Threat 'Un-American'

Professor Nicholas Burns, who served as US ambassador to Nato under president George W. Bush, said the Trump administration would be guilty of hypocrisy, given it was part of international efforts to deter ISIS from destroying countless pre-Islamic artefacts, including in the Syrian Unesco-listed site of Palmyra.

"Donald Trump's threat to destroy Iranian cultural sites would be a war crime under UN Security Council resolution 2347 - supported by the Trump Administration itself in 2017 to warn ISIS+Al Qaeda of similar actions.

"His threat is immoral and Un-American," said Prof Burns, now at Harvard University's John F. Kennedy School of Government.

Others drew comparisons with the Taleban's 2001 destruction of the Bamiyan Buddhas in Afghanistan.

Mr Pompeo refused to give details on the 52 potential targets which Mr Trump said had been drawn up to represent each and every hostage held in the stand-off at the US embassy in Teheran four decades ago.

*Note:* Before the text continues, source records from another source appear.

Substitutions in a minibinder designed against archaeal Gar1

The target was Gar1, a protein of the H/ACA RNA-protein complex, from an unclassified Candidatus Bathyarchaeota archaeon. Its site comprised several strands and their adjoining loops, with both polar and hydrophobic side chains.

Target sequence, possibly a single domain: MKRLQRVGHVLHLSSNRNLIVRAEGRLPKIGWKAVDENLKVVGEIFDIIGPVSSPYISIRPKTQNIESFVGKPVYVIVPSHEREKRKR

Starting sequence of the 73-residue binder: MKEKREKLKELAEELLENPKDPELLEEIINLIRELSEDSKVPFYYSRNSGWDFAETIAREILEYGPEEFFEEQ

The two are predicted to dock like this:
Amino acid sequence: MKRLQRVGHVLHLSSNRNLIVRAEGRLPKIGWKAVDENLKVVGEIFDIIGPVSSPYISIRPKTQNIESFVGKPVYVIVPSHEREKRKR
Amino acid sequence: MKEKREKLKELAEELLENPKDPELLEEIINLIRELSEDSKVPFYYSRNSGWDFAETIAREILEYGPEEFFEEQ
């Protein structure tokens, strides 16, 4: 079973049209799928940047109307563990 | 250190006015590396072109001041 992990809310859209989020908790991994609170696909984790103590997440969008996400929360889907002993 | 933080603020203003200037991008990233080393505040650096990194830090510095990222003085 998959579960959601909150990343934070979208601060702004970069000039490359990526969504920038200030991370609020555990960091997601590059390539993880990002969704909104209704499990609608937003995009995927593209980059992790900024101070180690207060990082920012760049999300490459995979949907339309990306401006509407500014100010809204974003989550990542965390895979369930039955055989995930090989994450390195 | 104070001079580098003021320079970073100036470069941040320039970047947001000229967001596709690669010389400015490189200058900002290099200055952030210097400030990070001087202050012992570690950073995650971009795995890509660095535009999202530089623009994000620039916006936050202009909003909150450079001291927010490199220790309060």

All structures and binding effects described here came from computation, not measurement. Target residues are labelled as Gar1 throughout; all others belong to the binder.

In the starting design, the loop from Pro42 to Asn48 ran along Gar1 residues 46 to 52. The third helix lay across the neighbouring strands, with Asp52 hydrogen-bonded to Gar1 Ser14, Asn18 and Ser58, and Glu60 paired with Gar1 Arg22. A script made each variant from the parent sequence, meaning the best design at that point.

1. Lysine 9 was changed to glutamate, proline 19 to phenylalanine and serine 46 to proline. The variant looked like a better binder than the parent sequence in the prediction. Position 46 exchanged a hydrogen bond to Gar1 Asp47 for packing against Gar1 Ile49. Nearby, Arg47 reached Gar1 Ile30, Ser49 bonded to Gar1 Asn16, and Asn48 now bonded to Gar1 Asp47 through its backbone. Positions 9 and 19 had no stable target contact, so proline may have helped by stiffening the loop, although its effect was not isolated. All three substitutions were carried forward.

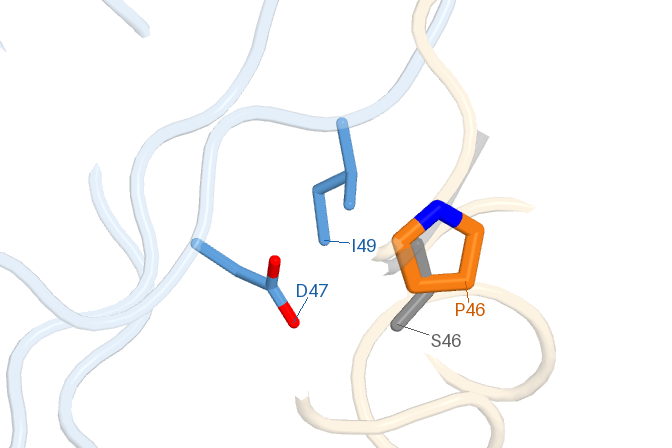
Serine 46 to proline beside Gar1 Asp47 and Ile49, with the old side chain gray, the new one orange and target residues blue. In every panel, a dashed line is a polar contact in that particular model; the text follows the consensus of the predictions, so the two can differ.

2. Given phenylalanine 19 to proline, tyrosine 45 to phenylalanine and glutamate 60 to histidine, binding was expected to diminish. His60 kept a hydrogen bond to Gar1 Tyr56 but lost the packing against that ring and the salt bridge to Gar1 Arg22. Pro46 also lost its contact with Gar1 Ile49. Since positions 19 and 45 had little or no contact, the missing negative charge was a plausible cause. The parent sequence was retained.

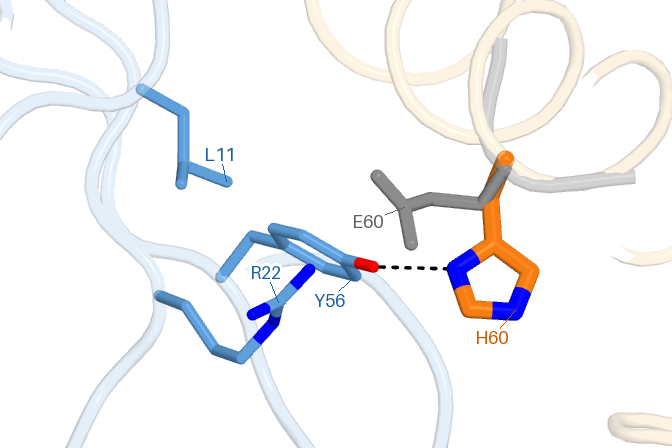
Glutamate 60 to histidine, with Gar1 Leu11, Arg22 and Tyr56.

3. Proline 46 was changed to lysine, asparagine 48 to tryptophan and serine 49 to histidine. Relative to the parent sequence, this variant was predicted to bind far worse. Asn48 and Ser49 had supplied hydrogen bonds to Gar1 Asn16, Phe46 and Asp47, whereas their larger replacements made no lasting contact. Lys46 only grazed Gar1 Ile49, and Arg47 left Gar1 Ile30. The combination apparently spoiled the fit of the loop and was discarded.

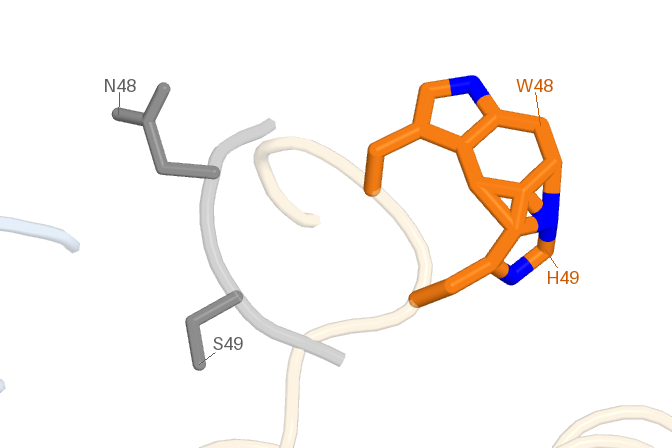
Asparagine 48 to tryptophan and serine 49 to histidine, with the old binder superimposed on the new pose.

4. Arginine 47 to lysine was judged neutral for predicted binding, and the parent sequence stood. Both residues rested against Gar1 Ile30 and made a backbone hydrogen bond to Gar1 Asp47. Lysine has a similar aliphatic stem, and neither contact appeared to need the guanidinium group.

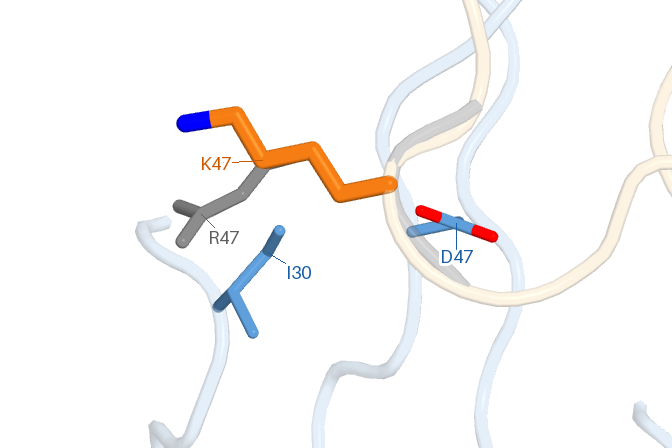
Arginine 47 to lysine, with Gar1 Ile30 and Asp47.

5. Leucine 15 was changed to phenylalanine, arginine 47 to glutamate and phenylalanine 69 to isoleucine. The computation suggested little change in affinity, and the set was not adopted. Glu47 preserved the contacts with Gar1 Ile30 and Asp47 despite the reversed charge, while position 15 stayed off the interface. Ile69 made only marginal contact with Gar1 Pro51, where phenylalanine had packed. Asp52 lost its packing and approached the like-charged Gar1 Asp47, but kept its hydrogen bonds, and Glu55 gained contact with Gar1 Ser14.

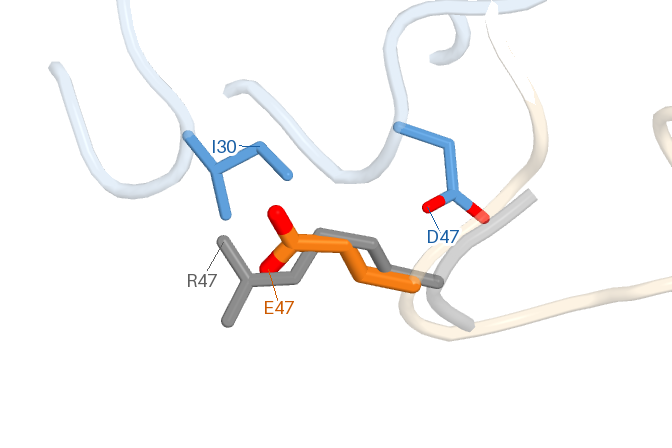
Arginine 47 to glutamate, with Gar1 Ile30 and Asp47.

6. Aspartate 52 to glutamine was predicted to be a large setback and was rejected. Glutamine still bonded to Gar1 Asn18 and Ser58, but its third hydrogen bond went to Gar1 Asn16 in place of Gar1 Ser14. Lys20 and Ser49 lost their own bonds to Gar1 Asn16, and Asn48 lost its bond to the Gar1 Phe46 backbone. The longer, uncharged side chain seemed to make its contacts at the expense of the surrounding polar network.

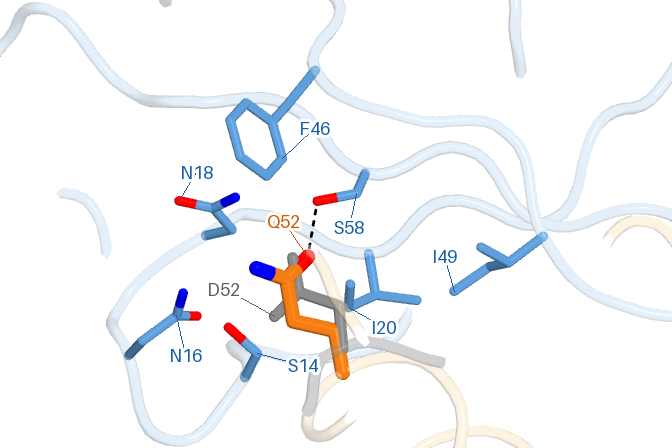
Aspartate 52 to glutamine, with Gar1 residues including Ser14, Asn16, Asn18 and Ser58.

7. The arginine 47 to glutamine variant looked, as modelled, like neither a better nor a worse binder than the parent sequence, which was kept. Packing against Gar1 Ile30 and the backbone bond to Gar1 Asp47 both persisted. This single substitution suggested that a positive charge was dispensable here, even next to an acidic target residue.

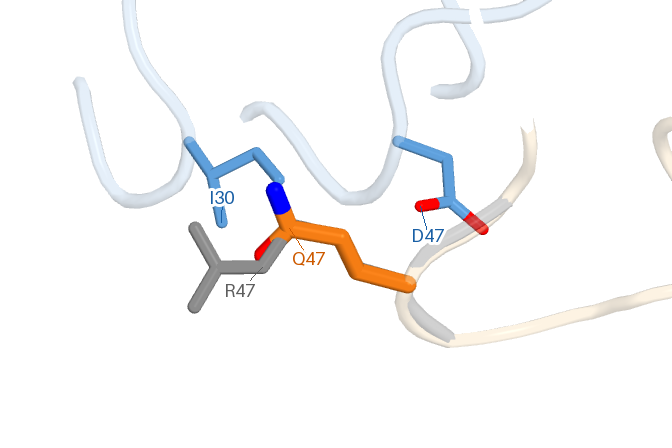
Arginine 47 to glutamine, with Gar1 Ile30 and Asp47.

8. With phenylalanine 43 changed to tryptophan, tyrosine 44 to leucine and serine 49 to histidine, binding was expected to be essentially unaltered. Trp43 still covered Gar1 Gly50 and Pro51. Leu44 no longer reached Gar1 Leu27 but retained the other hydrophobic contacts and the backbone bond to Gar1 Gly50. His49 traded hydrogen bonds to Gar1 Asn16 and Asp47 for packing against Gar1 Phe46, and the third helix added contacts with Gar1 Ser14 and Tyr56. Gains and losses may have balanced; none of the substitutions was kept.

But one former official expressed scepticism that military planners would agree to target cultural sites.

"I find it hard to believe the Pentagon would provide Trump targeting options that include Iranian cultural sites," said Mr Colin Kahl who was national security adviser to former vice-president Joe Biden.

"Trump may not care about the laws of war, but DoD (Department of Defence) planners and lawyers do... and targeting cultural sites is a war crime."

Mr Trump had issued warnings to Iran earlier by tweet on Sunday afternoon.

"These Media Posts will serve as notification to the United States Congress that should Iran strike any US person or target, the United States will quickly & fully strike back, & perhaps in a disproportionate manner," he wrote. "Such legal notice is not required, but is given nevertheless!"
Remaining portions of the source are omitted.